- PROBLEM REQUIREMENTS
Exclude the pictures, then quote exactly the lines from the one holding "Introducing R21Y+R22K is" through the last line of the records.

- SUPPLIED RECORDS
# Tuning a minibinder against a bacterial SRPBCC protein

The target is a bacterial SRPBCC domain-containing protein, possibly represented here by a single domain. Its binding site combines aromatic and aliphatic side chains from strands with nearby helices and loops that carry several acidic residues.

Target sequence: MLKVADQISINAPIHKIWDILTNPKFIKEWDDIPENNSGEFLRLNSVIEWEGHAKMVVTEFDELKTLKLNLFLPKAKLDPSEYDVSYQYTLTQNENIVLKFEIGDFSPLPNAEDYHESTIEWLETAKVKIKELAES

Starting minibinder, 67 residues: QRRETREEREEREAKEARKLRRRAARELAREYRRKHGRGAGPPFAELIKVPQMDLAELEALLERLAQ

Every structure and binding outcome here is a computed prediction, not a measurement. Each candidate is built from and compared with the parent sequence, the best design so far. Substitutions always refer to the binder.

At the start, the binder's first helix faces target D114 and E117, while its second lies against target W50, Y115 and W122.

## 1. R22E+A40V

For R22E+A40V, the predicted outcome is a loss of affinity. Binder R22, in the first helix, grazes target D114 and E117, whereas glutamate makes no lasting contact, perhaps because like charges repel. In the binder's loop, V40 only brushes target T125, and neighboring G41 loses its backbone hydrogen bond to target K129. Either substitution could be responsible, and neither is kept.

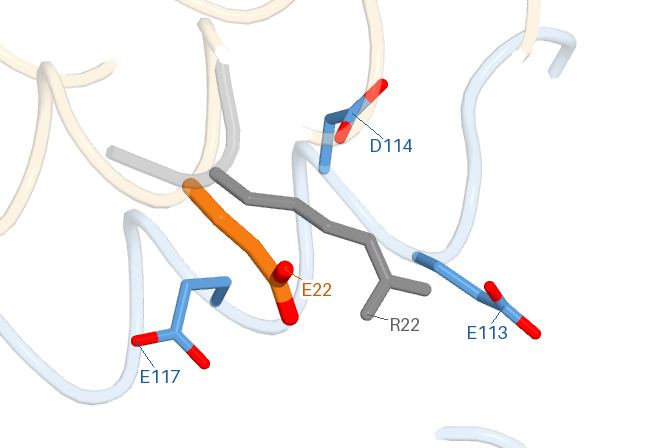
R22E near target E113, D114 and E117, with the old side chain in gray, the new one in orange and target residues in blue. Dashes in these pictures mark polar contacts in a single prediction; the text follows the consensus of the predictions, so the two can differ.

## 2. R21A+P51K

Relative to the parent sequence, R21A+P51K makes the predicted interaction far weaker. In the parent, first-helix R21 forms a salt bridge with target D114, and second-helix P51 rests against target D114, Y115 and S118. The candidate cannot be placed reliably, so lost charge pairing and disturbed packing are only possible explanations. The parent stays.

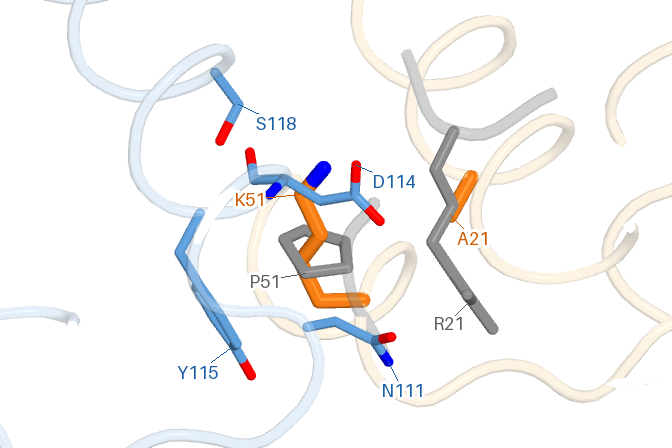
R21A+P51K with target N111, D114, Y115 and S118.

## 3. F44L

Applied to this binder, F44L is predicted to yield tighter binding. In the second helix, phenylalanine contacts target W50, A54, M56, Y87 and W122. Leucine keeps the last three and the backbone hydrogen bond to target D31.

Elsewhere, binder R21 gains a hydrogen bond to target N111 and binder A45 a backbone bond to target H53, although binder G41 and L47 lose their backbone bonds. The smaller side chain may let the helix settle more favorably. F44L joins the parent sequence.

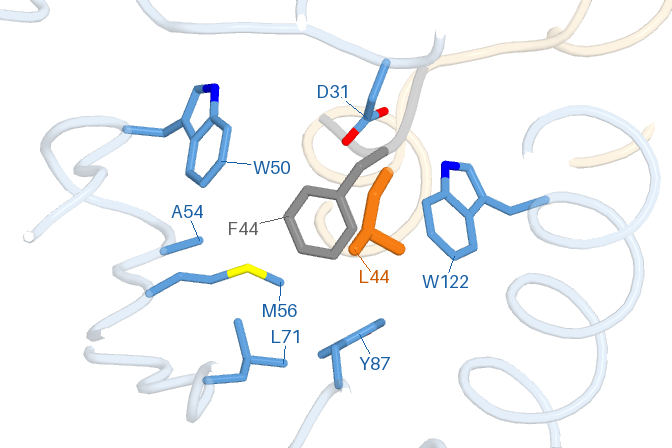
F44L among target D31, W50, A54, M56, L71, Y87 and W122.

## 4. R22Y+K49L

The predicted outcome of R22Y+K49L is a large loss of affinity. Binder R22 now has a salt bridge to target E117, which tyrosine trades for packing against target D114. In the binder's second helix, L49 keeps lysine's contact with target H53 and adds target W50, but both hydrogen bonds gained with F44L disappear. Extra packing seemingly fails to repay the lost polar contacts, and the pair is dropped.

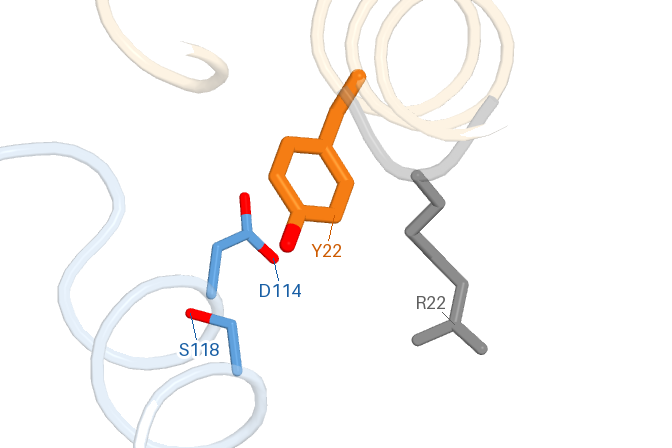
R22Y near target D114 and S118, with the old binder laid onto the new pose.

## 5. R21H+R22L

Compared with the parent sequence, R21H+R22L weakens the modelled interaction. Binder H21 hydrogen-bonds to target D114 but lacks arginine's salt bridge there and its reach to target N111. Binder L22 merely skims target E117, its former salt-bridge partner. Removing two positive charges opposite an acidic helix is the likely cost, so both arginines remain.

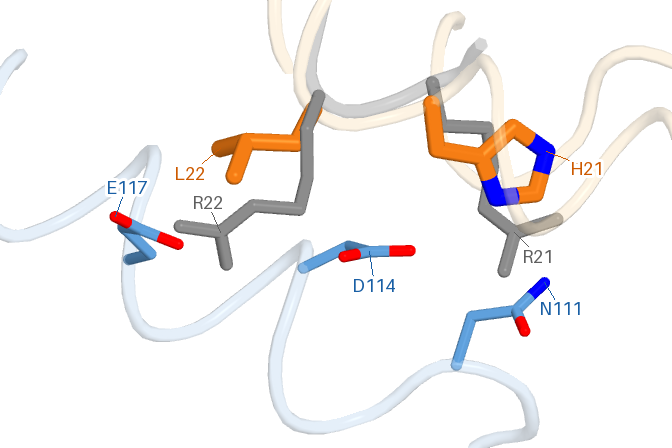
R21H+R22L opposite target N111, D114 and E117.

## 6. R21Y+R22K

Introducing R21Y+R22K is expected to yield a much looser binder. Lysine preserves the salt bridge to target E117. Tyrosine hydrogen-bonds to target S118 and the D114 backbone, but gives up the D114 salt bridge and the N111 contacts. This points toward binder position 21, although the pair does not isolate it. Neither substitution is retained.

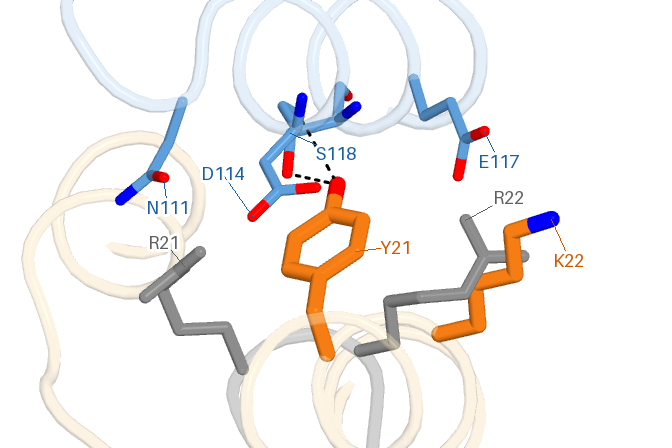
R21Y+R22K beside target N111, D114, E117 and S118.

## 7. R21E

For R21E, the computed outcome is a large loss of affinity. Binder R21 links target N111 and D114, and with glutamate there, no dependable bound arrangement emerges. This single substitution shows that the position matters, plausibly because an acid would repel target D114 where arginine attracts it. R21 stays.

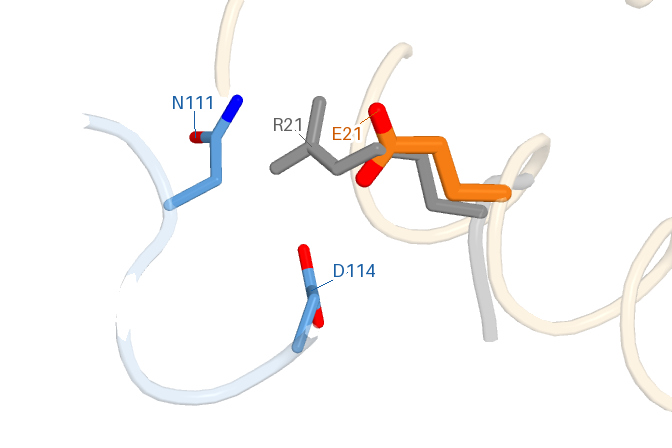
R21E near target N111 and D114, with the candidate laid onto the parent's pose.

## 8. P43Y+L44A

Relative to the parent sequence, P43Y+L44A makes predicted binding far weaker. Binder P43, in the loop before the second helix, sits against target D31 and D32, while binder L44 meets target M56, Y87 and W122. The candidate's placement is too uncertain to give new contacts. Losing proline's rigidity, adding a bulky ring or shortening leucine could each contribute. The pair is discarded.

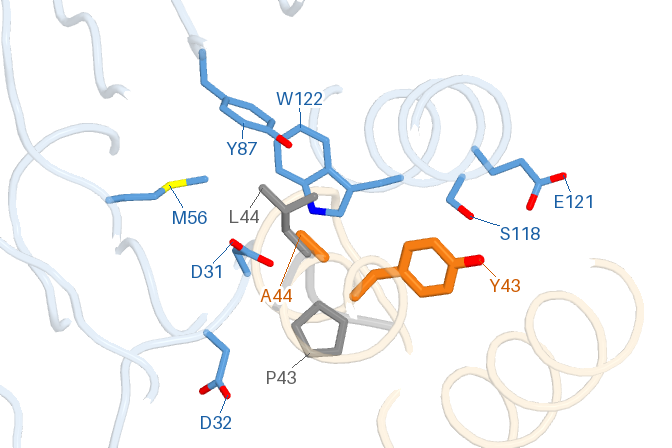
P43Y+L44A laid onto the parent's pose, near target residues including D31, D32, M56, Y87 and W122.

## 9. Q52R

- EXERCISE OUTPUT
Introducing R21Y+R22K is expected to yield a much looser binder. Lysine preserves the salt bridge to target E117. Tyrosine hydrogen-bonds to target S118 and the D114 backbone, but gives up the D114 salt bridge and the N111 contacts. This points toward binder position 21, although the pair does not isolate it. Neither substitution is retained.

R21Y+R22K beside target N111, D114, E117 and S118.

## 7. R21E

For R21E, the computed outcome is a large loss of affinity. Binder R21 links target N111 and D114, and with glutamate there, no dependable bound arrangement emerges. This single substitution shows that the position matters, plausibly because an acid would repel target D114 where arginine attracts it. R21 stays.

R21E near target N111 and D114, with the candidate laid onto the parent's pose.

## 8. P43Y+L44A

Relative to the parent sequence, P43Y+L44A makes predicted binding far weaker. Binder P43, in the loop before the second helix, sits against target D31 and D32, while binder L44 meets target M56, Y87 and W122. The candidate's placement is too uncertain to give new contacts. Losing proline's rigidity, adding a bulky ring or shortening leucine could each contribute. The pair is discarded.

P43Y+L44A laid onto the parent's pose, near target residues including D31, D32, M56, Y87 and W122.

## 9. Q52R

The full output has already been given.